Того только не хватало: поздний вечер, станция метро, которая, оказывается, ни ему, ни ей не нужна, дежурная в красной фуражечке, кажется, совсем забыла о своих обязанностях и с интересом смотрит на растерянного Ильина и рыдающую Дунечку.

Но теперь сквозь слезы прорывались слова, и скоро Ильин стал понимать суть дела. Ее книга о Тамаре Львовне зарезана, она всем безумно нравилась, ей всюду говорили, что «социальная биография» — это как раз то, что сейчас требуется, но потом начались интриги, и ее стали со всех сторон спрашивать, а что это значит: «социальная биография». Дунечка жаловалась куда-то очень высоко, и где-то там была сделана надпись: «Разобраться, взять на контроль», — с этой надписью можно было покорить всю Москву. Но снова начались интриги, и Дунечке посоветовали хотя бы кусочек напечатать в газете, которая часто поднимает социологические темы. Но там печатают только своих, там клоака и дискриминация. Дунечка так и брызгала именами людей, которых Ильин любил читать, и трудно было поверить, что именно эти люди хотят съесть Дунечку вместе с ее зеленым пальто и японским зонтиком. И, наконец, сегодня она была у Тамары Львовны.

— И что же?

— Она выставила меня за дверь, — сказала Дунечка, и Ильин подумал, что, наверное, так оно и было.

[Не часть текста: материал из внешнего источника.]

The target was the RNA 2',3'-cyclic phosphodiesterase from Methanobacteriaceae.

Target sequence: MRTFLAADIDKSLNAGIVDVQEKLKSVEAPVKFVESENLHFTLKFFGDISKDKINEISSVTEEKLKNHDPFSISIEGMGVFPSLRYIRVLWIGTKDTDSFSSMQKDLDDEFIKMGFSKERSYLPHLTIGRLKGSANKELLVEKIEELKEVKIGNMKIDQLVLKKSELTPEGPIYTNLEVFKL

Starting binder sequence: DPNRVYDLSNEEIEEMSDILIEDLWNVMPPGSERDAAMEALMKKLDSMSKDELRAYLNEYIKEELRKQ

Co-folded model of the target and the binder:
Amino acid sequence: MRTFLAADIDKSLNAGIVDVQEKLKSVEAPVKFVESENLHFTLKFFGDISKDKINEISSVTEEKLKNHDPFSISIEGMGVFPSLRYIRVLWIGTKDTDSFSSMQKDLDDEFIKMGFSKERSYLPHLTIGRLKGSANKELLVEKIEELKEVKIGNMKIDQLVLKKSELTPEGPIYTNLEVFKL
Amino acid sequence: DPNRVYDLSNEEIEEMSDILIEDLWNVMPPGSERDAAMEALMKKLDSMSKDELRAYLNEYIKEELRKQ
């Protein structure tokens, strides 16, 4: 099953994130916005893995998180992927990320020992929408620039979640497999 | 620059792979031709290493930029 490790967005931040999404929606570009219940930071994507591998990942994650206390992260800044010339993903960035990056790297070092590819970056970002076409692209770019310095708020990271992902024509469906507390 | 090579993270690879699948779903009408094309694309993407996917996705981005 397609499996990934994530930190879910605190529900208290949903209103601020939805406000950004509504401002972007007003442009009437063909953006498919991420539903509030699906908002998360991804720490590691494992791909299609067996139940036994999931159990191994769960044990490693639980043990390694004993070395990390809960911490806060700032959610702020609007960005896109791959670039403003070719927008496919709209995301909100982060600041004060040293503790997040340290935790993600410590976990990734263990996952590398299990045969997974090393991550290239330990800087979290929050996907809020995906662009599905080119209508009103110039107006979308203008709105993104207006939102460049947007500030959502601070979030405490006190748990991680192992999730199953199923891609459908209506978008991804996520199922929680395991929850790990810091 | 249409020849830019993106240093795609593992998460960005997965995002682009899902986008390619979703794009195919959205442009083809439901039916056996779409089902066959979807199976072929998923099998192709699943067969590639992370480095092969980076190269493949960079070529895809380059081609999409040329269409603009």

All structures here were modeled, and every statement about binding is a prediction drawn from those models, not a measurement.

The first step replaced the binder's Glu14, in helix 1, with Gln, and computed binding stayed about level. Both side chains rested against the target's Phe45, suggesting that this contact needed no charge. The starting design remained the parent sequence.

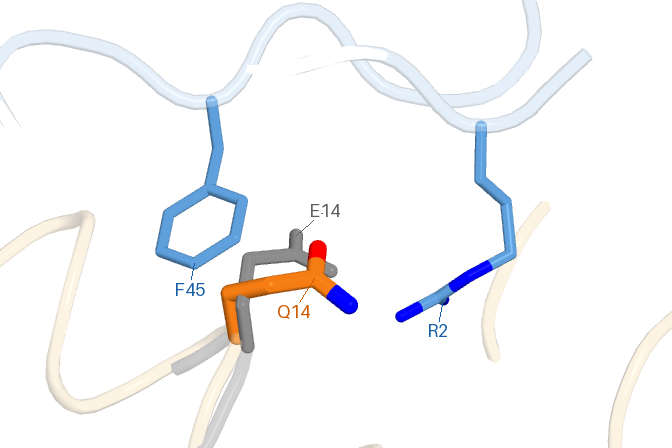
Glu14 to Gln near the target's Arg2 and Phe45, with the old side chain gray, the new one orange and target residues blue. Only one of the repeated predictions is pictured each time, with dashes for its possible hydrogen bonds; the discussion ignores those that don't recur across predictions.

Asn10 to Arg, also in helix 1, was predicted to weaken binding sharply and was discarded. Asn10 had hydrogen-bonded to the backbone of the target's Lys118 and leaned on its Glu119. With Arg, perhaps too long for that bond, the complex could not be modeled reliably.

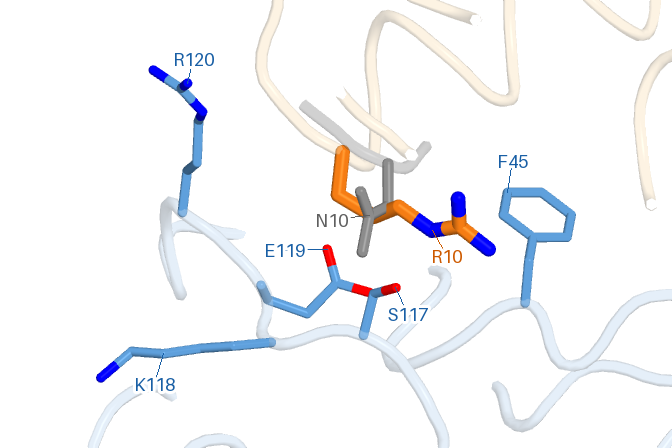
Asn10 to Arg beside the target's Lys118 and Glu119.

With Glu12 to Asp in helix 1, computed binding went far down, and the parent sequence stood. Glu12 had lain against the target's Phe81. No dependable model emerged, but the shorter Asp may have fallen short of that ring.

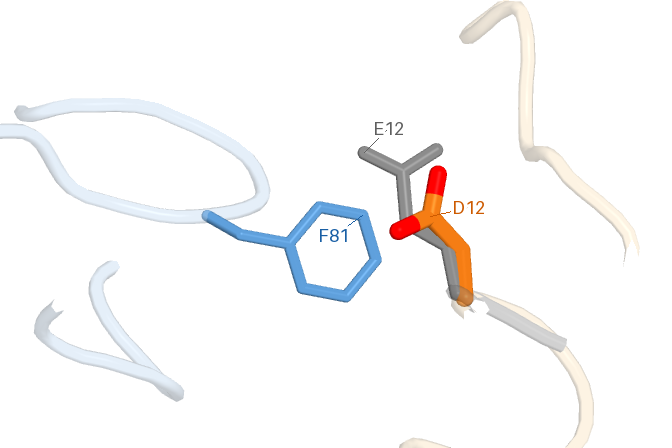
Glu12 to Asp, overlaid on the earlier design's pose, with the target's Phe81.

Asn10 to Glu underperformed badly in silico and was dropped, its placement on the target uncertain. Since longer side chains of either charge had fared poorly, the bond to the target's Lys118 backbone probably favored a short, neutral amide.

— Помогите мне, — говорила Дунечка. — Вы можете мне помочь, вы человек независимый…

Это слово больно укололо Ильина. Наверное, не одна Дунечка считала его человеком независимым, да и он сам, спроси его об этом год назад, считал именно так и свои реплики на совещаниях подавал всегда твердо и решительно. Но ведь это был только суррогат независимости, настоящая независимость никогда не бывает броской и заметной. Но этот суррогат, это умение держать себя независимо вполне устраивали Касьяна Касьяновича, и он даже раздувал перед начальством Ильина: этот спину не гнет. Пока не грянуло дело Калачика. Тут Касьяну Касьяновичу пришлось напомнить Ильину, кто есть кто. Впервые Ильин подумал о Ларе как о человеке совершенно независимом. А ведь у нее была трудная жизнь, неудачное замужество, нелегко ей жилось в ее азиатском дворике. Но и тогда, весной, когда Ильин увидел ее во главе стайки туристов, и сейчас, когда Лара летела домой из Суздаля, по всем правилам пристегнутая взлетными ремнями, она оставалась человеком, ни от кого не зависящим.